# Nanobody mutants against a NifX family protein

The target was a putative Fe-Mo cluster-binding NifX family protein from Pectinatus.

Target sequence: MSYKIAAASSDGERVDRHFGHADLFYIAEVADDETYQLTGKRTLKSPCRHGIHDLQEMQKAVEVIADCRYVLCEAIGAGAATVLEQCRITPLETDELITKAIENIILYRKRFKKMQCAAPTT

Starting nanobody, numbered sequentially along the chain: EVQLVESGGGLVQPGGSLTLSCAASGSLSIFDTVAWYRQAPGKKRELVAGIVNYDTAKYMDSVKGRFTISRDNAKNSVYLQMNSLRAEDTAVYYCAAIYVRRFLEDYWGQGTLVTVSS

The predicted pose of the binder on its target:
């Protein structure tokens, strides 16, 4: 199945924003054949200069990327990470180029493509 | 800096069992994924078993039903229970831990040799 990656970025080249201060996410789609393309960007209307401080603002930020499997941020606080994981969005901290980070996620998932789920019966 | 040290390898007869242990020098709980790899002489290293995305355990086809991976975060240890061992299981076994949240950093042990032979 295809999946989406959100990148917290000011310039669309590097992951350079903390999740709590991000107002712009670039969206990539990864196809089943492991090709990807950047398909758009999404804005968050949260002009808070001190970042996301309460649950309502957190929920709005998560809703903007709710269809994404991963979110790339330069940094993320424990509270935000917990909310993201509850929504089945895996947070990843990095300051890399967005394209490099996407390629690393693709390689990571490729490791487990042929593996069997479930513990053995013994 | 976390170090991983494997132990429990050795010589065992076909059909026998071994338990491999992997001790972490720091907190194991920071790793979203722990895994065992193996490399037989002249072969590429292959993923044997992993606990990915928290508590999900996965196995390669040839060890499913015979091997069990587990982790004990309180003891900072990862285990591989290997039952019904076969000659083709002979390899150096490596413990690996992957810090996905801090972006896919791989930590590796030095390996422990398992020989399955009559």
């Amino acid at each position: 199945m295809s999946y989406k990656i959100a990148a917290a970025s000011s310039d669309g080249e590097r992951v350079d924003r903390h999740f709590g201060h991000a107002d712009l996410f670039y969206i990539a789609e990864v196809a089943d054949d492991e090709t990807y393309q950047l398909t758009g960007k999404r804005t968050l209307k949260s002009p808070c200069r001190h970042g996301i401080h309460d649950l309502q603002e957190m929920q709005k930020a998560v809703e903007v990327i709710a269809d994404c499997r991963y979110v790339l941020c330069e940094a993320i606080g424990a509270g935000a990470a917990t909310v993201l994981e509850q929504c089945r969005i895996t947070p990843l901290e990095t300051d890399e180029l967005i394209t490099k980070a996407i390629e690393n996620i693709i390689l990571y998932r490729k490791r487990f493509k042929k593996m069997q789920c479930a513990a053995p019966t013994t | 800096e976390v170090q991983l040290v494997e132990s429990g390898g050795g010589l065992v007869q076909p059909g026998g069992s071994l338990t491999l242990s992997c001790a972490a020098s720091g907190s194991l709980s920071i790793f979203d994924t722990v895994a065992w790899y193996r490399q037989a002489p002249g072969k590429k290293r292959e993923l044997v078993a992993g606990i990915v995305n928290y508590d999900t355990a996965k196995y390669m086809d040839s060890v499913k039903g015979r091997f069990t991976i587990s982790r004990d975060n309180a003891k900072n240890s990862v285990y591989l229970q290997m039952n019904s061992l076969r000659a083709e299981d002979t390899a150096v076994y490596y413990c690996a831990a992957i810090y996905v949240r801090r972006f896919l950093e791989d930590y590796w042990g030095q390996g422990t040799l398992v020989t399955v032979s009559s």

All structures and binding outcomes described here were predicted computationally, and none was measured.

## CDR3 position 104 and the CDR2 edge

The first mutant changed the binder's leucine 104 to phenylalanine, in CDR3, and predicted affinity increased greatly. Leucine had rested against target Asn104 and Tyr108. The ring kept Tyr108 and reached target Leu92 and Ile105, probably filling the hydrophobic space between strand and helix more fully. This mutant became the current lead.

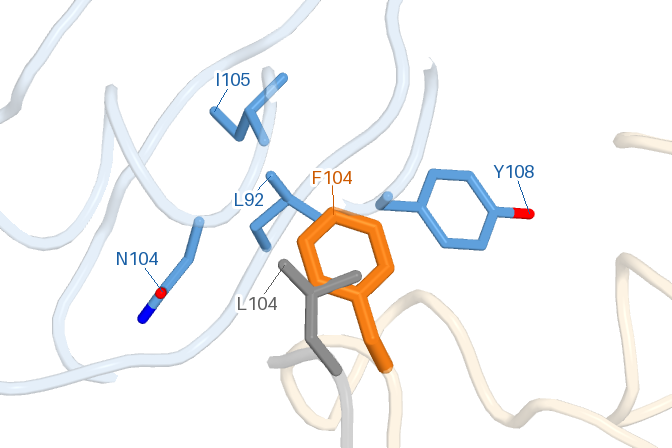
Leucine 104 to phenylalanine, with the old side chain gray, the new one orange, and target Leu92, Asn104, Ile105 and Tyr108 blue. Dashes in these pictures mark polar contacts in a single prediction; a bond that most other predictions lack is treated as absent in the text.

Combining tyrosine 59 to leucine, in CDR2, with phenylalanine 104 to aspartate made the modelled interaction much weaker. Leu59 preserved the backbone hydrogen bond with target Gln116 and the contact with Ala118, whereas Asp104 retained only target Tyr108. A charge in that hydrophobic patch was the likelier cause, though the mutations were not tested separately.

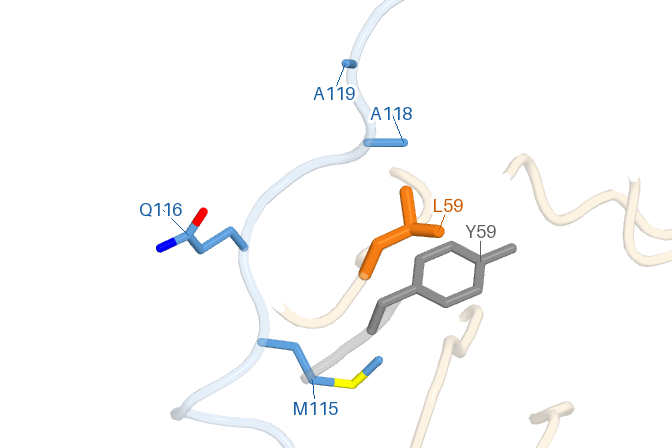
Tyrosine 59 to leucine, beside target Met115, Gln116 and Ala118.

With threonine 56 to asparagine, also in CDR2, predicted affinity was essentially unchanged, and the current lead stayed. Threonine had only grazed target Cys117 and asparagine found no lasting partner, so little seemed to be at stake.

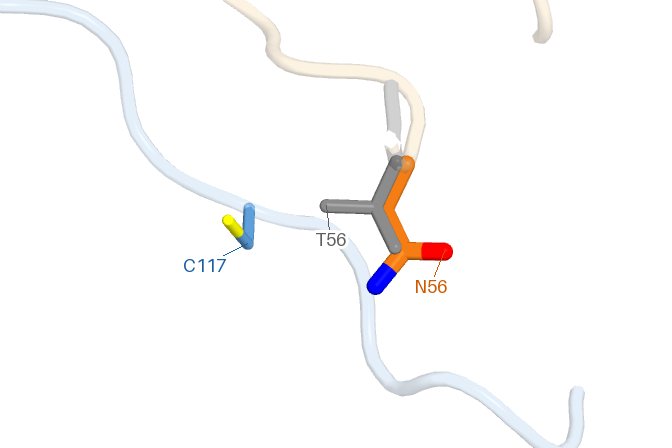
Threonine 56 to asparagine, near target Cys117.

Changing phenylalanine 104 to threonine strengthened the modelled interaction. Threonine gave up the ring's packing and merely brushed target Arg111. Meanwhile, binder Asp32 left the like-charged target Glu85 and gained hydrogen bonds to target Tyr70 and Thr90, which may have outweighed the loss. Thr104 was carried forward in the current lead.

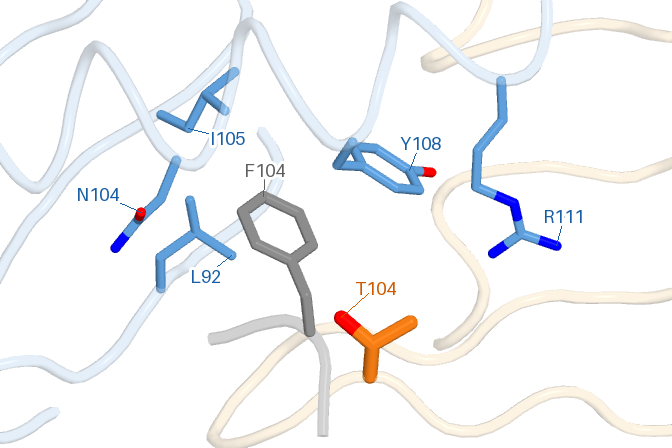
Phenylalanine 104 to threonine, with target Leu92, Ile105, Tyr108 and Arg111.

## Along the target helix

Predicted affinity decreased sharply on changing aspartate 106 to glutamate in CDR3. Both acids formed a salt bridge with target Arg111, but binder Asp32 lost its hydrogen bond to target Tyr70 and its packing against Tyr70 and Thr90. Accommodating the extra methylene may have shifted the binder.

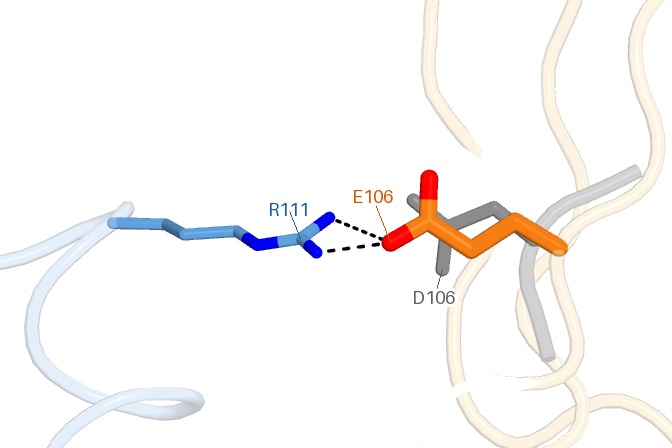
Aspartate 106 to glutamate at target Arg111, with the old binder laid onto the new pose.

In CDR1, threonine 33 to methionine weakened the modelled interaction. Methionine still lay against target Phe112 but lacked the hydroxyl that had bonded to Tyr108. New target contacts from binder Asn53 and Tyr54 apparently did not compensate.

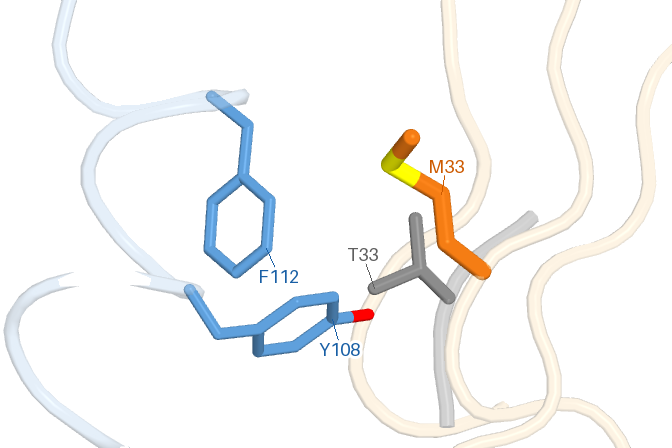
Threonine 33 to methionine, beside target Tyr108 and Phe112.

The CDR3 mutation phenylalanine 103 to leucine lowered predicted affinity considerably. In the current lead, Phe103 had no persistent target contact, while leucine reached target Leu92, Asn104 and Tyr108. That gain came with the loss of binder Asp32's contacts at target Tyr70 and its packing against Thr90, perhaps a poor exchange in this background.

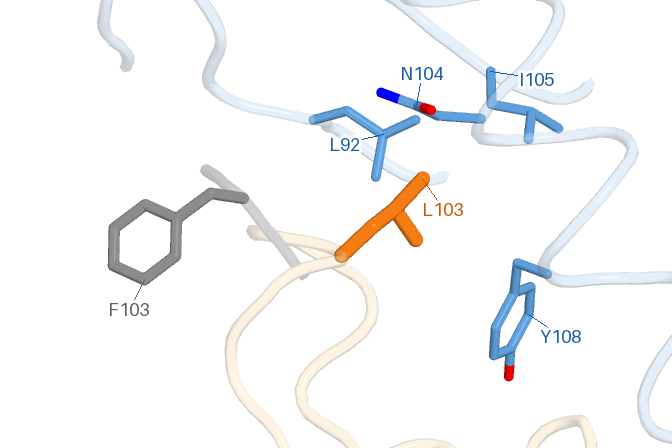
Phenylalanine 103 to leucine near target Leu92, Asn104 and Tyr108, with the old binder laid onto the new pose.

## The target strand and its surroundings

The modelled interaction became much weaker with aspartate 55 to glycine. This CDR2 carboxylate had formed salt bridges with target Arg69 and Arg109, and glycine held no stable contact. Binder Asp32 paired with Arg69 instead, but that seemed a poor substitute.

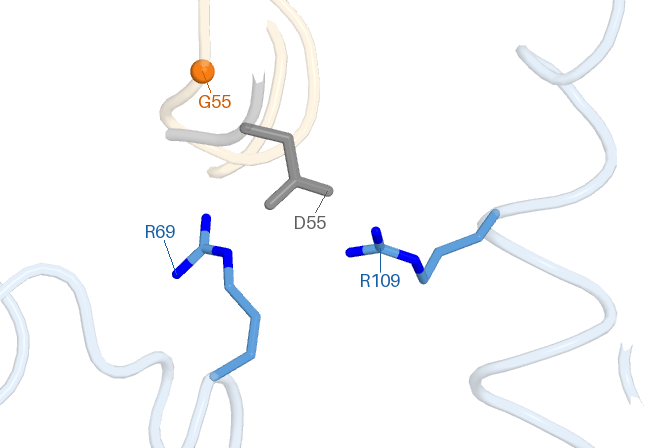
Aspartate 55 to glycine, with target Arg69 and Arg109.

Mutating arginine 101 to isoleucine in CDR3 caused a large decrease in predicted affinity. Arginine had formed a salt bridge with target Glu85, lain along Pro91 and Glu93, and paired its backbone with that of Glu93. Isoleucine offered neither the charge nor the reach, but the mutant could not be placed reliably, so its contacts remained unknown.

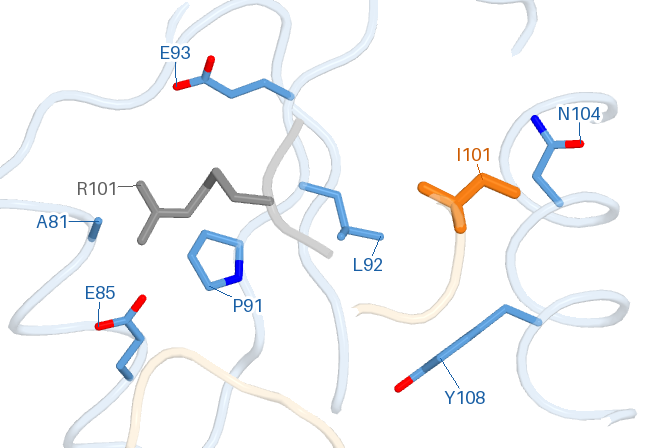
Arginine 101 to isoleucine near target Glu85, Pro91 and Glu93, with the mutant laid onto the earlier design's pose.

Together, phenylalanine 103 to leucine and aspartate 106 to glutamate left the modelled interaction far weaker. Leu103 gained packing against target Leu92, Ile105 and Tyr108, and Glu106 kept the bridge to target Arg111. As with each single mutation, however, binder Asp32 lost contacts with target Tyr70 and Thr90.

□ □ □ □ □ □ □

Try it
Wherever the line holding "The target was" falls in the entries above, copy exactly from it through the line holding "structure tokens, strides", inclusive, and add nothing.

Result of the exercise
The target was a putative Fe-Mo cluster-binding NifX family protein from Pectinatus.

Target sequence: MSYKIAAASSDGERVDRHFGHADLFYIAEVADDETYQLTGKRTLKSPCRHGIHDLQEMQKAVEVIADCRYVLCEAIGAGAATVLEQCRITPLETDELITKAIENIILYRKRFKKMQCAAPTT

Starting nanobody, numbered sequentially along the chain: EVQLVESGGGLVQPGGSLTLSCAASGSLSIFDTVAWYRQAPGKKRELVAGIVNYDTAKYMDSVKGRFTISRDNAKNSVYLQMNSLRAEDTAVYYCAAIYVRRFLEDYWGQGTLVTVSS

The predicted pose of the binder on its target:
């Protein structure tokens, strides 16, 4: 199945924003054949200069990327990470180029493509 | 800096069992994924078993039903229970831990040799 990656970025080249201060996410789609393309960007209307401080603002930020499997941020606080994981969005901290980070996620998932789920019966 | 040290390898007869242990020098709980790899002489290293995305355990086809991976975060240890061992299981076994949240950093042990032979 295809999946989406959100990148917290000011310039669309590097992951350079903390999740709590991000107002712009670039969206990539990864196809089943492991090709990807950047398909758009999404804005968050949260002009808070001190970042996301309460649950309502957190929920709005998560809703903007709710269809994404991963979110790339330069940094993320424990509270935000917990909310993201509850929504089945895996947070990843990095300051890399967005394209490099996407390629690393693709390689990571490729490791487990042929593996069997479930513990053995013994 | 976390170090991983494997132990429990050795010589065992076909059909026998071994338990491999992997001790972490720091907190194991920071790793979203722990895994065992193996490399037989002249072969590429292959993923044997992993606990990915928290508590999900996965196995390669040839060890499913015979091997069990587990982790004990309180003891900072990862285990591989290997039952019904076969000659083709002979390899150096490596413990690996992957810090996905801090972006896919791989930590590796030095390996422990398992020989399955009559």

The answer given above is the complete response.